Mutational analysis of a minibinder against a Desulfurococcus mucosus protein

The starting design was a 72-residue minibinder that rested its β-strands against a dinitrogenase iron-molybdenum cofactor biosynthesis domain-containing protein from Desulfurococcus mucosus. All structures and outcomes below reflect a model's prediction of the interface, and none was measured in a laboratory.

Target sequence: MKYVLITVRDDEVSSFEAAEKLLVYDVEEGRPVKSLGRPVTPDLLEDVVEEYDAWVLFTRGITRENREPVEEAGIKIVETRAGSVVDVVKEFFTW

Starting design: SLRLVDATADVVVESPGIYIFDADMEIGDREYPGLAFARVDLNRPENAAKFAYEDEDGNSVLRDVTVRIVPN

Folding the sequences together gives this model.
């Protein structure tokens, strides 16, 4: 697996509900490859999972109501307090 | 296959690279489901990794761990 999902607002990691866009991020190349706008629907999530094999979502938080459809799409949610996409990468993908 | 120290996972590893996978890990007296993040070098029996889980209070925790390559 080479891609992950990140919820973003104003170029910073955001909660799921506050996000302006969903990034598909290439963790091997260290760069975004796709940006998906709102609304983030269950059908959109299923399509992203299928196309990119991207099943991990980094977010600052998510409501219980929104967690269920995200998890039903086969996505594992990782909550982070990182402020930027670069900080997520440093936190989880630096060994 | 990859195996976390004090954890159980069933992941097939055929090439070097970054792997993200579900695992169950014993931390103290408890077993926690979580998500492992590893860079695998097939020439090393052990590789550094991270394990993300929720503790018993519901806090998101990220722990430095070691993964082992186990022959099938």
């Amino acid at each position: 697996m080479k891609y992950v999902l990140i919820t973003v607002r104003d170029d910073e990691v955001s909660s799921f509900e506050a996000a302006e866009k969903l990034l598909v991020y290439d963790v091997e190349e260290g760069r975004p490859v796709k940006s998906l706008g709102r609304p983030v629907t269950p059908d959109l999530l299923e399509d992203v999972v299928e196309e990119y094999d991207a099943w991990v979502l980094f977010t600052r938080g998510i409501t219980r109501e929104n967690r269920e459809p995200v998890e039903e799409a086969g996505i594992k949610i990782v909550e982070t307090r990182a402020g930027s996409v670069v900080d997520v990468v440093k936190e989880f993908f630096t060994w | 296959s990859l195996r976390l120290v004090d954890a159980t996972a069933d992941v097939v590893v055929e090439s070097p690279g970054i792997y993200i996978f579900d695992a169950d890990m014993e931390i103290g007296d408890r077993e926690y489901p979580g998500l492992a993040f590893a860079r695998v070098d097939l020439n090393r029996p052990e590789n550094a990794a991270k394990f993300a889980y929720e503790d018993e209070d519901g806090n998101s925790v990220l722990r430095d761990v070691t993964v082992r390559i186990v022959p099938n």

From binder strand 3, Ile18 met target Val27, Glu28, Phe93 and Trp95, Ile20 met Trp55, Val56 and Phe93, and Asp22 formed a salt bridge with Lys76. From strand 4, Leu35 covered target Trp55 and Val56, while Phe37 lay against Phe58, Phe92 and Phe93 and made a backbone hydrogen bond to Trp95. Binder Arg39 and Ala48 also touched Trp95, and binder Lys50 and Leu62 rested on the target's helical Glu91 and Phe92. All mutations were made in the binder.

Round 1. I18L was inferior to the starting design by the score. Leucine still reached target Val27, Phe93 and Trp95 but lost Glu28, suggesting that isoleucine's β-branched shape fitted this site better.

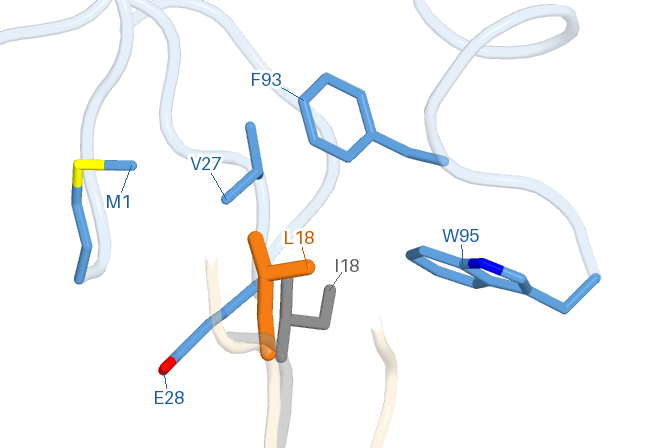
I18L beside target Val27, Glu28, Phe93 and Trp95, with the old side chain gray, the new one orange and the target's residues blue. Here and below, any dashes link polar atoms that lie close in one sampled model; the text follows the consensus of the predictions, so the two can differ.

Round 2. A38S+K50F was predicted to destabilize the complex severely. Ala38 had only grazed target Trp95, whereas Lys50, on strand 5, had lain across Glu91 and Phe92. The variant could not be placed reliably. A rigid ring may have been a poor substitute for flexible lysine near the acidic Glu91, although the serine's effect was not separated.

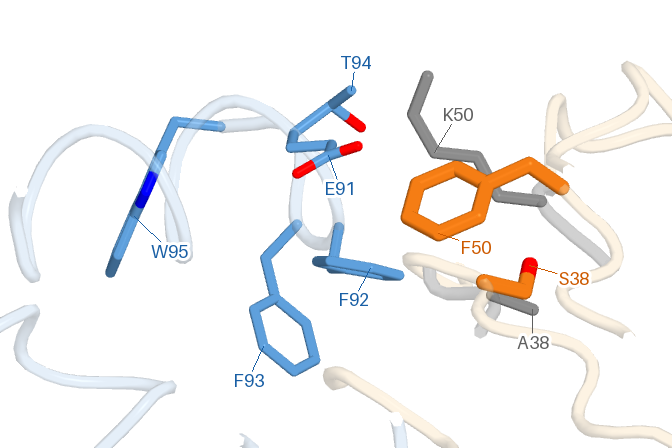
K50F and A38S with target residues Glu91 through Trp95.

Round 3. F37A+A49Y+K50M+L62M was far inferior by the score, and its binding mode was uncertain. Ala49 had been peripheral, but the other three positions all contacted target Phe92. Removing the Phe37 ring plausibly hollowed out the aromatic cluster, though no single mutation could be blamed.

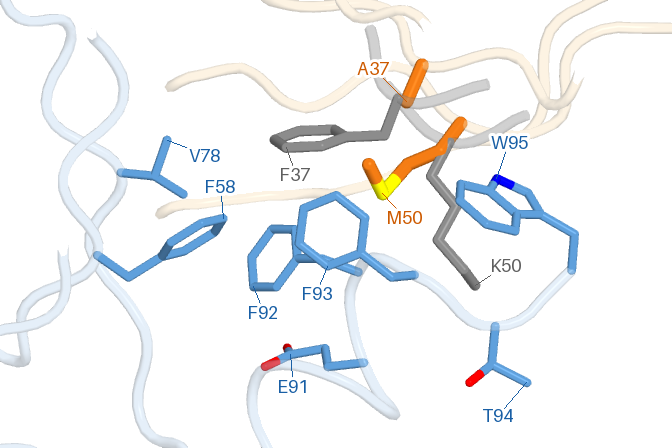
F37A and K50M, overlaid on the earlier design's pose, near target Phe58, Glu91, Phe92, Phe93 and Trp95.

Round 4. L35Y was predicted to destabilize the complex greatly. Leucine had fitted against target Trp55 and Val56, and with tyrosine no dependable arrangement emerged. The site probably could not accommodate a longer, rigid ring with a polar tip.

☆ ☆ ☆ ☆ ☆ ☆ ☆

Out of the entries, report each line that contains the word "this".

Output:
Folding the sequences together gives this model.
Round 1. I18L was inferior to the starting design by the score. Leucine still reached target Val27, Phe93 and Trp95 but lost Glu28, suggesting that isoleucine's β-branched shape fitted this site better.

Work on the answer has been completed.